Search the data for the string "none" and gather each line it is in.

___ Data for this exercise

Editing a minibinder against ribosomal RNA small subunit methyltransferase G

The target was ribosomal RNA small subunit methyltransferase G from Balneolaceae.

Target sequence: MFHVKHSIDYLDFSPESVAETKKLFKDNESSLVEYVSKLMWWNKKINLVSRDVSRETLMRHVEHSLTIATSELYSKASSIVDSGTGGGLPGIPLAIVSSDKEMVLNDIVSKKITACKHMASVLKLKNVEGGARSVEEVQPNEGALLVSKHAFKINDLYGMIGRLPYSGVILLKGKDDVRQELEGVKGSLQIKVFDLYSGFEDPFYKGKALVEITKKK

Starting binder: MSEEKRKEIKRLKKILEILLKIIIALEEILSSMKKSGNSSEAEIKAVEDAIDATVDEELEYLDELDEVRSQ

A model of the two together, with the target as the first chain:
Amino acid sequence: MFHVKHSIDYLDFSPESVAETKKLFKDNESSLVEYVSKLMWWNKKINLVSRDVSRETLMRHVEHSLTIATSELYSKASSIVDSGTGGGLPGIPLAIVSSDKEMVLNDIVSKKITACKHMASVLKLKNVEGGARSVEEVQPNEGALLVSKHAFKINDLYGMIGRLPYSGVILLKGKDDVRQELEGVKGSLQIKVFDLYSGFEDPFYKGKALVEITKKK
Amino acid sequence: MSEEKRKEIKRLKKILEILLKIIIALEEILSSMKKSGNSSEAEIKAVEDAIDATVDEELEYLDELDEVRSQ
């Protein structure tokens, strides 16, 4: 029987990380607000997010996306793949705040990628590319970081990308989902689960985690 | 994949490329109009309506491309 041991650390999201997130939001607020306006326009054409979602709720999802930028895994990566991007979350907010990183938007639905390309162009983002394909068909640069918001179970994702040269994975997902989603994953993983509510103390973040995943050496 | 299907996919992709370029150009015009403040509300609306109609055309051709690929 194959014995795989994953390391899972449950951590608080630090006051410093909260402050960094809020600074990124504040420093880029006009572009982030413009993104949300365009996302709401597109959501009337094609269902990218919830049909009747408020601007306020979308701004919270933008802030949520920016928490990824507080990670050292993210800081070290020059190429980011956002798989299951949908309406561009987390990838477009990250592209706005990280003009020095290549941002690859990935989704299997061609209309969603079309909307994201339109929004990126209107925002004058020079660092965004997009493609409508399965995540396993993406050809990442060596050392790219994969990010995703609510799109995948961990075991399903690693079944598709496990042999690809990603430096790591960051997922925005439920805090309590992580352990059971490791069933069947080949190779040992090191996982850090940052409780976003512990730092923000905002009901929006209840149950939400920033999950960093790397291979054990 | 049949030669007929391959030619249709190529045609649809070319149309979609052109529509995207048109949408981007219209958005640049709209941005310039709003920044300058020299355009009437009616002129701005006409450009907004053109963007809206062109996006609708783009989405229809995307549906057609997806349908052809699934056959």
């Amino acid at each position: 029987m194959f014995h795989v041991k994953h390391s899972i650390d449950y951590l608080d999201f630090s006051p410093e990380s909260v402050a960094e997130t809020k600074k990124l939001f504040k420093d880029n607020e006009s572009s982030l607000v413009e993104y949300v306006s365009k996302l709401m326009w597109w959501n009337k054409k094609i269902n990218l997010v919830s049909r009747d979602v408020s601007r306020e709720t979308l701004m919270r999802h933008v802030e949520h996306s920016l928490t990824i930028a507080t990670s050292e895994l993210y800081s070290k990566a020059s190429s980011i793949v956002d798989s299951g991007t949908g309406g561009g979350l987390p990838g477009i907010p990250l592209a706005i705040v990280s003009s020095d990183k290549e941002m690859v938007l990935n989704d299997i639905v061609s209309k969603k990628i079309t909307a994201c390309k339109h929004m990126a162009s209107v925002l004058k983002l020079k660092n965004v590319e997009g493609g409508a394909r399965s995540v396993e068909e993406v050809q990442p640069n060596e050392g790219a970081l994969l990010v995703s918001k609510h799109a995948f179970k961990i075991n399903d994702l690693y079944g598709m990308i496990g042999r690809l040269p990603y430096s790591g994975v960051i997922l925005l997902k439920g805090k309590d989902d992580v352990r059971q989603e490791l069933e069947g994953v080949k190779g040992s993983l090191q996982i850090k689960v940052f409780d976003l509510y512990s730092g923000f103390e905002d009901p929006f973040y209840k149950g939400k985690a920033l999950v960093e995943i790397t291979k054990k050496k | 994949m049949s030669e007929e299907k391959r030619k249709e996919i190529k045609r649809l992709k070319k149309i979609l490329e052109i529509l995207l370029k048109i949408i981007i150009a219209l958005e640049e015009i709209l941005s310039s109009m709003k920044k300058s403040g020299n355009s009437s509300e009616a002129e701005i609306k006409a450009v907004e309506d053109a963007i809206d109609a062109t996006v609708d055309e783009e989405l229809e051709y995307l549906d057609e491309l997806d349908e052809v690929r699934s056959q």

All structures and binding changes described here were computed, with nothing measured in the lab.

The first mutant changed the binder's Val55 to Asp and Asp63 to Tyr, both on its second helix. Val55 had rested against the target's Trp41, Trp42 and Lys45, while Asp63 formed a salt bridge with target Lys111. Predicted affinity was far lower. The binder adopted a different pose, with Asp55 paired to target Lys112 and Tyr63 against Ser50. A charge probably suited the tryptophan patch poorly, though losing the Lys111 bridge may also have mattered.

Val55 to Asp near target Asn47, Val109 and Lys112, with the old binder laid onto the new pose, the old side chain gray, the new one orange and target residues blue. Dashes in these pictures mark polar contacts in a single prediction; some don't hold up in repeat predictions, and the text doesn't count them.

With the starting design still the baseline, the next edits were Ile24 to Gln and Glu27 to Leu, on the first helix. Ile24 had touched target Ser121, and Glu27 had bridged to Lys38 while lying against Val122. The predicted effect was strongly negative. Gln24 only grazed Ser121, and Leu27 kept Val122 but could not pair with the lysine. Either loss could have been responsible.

______
___ Data for this exercise

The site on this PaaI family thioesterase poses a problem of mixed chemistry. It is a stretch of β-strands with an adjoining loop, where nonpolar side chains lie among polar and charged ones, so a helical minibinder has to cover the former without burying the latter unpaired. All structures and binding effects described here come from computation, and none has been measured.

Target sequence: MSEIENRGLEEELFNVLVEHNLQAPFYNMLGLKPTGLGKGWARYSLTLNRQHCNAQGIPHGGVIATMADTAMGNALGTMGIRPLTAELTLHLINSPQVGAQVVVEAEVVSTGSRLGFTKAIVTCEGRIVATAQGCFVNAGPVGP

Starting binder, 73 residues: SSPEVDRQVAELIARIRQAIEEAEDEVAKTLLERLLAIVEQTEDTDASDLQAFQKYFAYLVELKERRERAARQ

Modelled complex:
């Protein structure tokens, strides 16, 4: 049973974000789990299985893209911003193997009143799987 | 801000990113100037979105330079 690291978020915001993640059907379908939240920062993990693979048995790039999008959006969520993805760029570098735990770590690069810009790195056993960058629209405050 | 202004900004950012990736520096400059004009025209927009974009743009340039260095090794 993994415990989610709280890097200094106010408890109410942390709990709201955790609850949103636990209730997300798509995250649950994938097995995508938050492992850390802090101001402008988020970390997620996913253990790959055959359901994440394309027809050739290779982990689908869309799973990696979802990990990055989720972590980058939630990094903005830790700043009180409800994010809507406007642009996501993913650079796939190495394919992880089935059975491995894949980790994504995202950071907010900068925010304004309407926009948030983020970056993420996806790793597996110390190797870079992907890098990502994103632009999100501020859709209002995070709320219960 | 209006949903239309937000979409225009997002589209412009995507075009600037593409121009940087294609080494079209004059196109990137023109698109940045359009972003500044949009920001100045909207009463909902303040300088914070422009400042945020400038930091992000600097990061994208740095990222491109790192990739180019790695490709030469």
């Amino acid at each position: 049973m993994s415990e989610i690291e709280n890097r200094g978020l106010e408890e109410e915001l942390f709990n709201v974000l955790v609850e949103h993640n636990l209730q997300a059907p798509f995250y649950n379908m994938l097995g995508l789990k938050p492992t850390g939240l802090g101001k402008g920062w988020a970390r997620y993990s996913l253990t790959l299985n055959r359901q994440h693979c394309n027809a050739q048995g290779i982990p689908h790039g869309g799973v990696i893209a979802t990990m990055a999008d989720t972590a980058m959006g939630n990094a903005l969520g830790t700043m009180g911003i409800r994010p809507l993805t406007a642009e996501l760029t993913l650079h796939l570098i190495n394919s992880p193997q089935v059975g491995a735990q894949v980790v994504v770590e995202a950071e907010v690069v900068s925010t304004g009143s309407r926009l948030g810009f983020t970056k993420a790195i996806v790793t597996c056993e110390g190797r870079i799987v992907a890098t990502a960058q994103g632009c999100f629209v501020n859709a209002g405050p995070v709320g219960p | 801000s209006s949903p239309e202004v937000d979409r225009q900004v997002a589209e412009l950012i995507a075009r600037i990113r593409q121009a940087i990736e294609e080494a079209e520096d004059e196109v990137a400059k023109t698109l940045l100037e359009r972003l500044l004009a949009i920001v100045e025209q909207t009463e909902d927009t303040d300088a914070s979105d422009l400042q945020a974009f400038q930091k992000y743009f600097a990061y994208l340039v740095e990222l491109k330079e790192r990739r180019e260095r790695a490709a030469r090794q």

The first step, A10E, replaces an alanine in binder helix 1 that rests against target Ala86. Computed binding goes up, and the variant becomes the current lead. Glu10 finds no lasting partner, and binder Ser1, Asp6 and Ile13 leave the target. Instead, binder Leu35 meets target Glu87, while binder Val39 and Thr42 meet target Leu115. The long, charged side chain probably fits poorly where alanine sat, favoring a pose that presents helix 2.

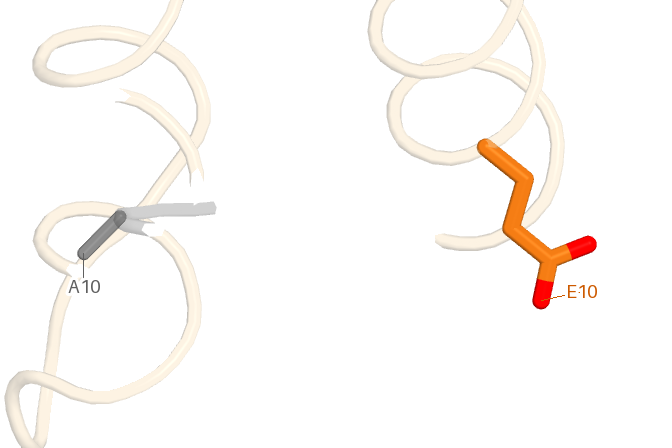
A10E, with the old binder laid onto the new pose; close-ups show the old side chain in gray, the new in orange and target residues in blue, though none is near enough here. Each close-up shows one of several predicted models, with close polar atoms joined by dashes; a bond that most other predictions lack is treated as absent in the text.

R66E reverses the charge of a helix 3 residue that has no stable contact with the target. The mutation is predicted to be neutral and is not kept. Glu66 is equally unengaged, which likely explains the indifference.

______

▸ Exercise response:
The site on this PaaI family thioesterase poses a problem of mixed chemistry. It is a stretch of β-strands with an adjoining loop, where nonpolar side chains lie among polar and charged ones, so a helical minibinder has to cover the former without burying the latter unpaired. All structures and binding effects described here come from computation, and none has been measured.
A10E, with the old binder laid onto the new pose; close-ups show the old side chain in gray, the new in orange and target residues in blue, though none is near enough here. Each close-up shows one of several predicted models, with close polar atoms joined by dashes; a bond that most other predictions lack is treated as absent in the text.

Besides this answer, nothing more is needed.